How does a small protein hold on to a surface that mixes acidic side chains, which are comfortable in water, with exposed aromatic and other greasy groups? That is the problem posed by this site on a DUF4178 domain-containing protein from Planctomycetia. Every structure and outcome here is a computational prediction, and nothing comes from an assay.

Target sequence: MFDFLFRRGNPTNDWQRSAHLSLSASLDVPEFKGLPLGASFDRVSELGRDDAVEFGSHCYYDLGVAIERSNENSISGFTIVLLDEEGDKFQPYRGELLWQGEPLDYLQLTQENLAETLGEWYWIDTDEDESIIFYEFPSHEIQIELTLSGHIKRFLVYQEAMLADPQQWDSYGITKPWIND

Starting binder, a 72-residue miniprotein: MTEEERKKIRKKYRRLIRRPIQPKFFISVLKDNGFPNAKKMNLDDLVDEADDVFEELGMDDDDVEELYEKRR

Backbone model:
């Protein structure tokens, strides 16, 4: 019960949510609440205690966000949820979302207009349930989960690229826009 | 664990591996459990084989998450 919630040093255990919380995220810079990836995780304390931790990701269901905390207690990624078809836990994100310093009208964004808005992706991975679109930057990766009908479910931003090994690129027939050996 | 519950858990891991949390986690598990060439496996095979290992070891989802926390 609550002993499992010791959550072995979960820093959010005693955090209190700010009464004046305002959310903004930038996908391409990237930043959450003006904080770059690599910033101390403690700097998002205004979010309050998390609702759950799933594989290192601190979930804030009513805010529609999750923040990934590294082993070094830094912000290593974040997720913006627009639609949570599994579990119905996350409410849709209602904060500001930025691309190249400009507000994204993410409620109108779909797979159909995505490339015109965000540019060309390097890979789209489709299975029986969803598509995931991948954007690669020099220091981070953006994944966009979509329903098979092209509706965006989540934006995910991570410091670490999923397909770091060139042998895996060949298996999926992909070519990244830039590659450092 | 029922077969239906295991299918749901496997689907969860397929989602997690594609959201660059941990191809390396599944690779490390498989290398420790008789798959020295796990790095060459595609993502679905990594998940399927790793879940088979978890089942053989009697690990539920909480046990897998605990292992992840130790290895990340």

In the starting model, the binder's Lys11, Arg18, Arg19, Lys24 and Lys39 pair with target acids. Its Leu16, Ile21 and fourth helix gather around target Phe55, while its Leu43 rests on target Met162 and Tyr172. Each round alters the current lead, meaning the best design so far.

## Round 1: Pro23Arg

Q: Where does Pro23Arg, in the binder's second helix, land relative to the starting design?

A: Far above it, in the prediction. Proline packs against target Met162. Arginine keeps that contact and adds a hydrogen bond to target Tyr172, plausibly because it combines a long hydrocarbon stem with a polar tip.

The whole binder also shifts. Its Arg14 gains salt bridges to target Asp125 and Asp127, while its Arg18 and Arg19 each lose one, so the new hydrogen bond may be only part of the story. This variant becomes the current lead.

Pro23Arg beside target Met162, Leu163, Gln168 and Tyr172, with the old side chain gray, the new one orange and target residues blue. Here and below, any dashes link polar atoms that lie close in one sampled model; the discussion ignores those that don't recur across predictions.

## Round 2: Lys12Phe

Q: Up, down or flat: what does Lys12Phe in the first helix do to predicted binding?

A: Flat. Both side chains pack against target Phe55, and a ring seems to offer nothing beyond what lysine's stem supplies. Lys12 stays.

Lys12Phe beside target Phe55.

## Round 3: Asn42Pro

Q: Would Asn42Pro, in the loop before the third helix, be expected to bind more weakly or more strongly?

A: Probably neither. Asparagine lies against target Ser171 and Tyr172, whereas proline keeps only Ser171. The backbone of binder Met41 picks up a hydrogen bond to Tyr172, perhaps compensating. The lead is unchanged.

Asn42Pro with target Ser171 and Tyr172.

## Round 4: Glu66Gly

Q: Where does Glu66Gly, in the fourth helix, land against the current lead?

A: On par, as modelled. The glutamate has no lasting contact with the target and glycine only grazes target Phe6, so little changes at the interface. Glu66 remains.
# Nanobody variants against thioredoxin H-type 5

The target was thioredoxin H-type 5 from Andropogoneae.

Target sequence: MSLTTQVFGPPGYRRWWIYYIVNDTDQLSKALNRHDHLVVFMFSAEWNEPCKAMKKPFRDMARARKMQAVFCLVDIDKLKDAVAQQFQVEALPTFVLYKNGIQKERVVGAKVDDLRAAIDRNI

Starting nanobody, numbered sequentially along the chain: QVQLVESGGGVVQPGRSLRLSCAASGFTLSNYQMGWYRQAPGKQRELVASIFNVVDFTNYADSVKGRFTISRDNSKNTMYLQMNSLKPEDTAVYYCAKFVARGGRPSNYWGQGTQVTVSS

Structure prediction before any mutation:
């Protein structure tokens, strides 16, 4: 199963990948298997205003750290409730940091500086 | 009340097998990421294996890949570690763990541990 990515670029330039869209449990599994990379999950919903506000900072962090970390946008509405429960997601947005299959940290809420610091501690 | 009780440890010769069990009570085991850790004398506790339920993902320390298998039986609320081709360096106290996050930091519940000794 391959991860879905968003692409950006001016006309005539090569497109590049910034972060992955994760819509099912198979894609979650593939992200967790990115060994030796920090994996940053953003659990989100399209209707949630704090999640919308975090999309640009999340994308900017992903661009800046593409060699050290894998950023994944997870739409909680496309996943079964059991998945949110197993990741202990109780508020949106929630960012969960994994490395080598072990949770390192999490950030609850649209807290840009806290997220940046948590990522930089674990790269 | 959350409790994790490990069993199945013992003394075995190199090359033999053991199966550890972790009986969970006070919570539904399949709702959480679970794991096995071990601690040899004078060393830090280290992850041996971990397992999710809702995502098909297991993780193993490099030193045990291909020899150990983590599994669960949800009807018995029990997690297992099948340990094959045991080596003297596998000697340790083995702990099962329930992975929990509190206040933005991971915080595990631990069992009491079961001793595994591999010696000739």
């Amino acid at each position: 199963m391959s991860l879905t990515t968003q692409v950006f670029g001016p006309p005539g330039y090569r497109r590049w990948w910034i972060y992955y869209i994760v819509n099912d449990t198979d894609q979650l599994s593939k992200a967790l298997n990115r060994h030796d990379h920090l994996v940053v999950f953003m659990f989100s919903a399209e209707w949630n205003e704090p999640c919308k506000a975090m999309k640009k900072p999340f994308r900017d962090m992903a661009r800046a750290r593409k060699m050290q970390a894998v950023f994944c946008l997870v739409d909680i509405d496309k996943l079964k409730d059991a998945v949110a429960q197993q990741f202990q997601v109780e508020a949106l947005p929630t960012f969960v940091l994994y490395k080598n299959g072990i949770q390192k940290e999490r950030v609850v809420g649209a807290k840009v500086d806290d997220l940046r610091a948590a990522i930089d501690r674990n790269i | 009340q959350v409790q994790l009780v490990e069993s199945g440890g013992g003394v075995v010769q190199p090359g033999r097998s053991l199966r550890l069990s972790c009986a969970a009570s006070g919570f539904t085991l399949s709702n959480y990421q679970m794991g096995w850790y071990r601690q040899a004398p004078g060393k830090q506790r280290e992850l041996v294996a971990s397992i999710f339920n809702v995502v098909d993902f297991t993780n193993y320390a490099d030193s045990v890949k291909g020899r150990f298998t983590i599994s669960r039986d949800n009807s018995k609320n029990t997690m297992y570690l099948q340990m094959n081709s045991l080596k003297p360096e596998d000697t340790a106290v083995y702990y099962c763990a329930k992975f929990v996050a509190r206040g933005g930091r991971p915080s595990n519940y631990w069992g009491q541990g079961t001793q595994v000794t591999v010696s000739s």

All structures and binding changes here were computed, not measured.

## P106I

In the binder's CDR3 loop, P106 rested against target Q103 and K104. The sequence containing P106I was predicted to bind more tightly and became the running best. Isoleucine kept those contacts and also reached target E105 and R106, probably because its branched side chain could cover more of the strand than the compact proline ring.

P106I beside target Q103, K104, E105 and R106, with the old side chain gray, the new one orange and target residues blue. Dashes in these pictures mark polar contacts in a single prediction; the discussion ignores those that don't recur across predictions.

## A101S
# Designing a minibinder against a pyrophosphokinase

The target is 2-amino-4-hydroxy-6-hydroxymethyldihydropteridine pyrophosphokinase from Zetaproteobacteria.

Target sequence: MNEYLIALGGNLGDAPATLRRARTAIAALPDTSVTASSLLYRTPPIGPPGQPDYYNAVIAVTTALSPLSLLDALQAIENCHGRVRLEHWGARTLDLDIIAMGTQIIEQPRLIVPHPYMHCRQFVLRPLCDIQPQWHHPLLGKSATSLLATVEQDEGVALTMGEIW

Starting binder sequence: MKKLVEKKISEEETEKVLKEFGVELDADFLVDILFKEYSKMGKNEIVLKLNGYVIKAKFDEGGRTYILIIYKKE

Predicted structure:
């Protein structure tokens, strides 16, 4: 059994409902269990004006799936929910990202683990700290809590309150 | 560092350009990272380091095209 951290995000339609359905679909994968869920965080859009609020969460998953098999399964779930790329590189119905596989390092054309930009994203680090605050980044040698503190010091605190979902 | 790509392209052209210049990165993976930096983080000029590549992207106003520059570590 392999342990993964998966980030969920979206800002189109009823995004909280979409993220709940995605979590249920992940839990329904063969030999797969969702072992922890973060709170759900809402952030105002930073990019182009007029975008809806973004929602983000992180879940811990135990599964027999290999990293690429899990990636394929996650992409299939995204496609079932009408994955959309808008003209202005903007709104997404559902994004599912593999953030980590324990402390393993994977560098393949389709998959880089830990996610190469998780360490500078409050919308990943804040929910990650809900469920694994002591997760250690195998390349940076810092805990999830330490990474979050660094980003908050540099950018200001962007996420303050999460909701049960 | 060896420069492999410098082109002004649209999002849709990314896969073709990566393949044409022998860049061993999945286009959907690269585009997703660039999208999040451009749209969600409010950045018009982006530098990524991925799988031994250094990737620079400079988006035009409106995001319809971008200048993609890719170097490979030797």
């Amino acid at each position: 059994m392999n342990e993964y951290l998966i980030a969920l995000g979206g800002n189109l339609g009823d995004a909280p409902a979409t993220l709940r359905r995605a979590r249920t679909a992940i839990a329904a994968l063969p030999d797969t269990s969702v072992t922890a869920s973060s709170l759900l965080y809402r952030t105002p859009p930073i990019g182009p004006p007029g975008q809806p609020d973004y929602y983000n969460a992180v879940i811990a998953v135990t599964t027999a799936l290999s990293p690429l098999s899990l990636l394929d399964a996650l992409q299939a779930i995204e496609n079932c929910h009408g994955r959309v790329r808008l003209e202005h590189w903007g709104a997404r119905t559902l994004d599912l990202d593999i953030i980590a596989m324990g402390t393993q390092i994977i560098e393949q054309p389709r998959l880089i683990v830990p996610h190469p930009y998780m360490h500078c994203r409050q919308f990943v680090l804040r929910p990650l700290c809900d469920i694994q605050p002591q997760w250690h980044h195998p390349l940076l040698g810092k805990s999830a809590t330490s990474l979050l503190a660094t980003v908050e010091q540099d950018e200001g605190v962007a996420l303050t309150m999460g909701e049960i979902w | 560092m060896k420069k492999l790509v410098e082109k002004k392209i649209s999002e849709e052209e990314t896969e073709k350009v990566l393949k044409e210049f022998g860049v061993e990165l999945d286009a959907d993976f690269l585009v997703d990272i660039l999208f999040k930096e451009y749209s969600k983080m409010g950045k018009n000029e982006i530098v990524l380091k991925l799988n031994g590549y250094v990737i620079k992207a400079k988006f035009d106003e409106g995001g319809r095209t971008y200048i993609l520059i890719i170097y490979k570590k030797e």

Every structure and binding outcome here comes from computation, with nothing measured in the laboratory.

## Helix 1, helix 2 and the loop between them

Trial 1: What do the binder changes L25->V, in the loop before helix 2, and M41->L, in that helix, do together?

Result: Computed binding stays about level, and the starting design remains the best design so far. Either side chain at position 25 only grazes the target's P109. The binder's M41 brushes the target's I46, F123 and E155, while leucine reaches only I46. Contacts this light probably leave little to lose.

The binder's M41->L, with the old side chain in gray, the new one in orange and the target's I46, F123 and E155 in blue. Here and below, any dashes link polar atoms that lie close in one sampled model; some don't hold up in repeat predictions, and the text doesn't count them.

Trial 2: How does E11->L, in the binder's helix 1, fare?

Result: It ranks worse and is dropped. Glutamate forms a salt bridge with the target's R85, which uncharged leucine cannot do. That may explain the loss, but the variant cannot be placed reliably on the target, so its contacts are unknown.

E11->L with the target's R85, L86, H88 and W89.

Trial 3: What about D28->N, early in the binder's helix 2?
========================
### ACTIVITY:
The entries above hold a line with "# Nanobody variants" and a later line with "Structure prediction before". Write out exactly those lines and all lines between, nothing more.

### RESULT OF THIS TASK:
# Nanobody variants against thioredoxin H-type 5

The target was thioredoxin H-type 5 from Andropogoneae.

Target sequence: MSLTTQVFGPPGYRRWWIYYIVNDTDQLSKALNRHDHLVVFMFSAEWNEPCKAMKKPFRDMARARKMQAVFCLVDIDKLKDAVAQQFQVEALPTFVLYKNGIQKERVVGAKVDDLRAAIDRNI

Starting nanobody, numbered sequentially along the chain: QVQLVESGGGVVQPGRSLRLSCAASGFTLSNYQMGWYRQAPGKQRELVASIFNVVDFTNYADSVKGRFTISRDNSKNTMYLQMNSLKPEDTAVYYCAKFVARGGRPSNYWGQGTQVTVSS

Structure prediction before any mutation:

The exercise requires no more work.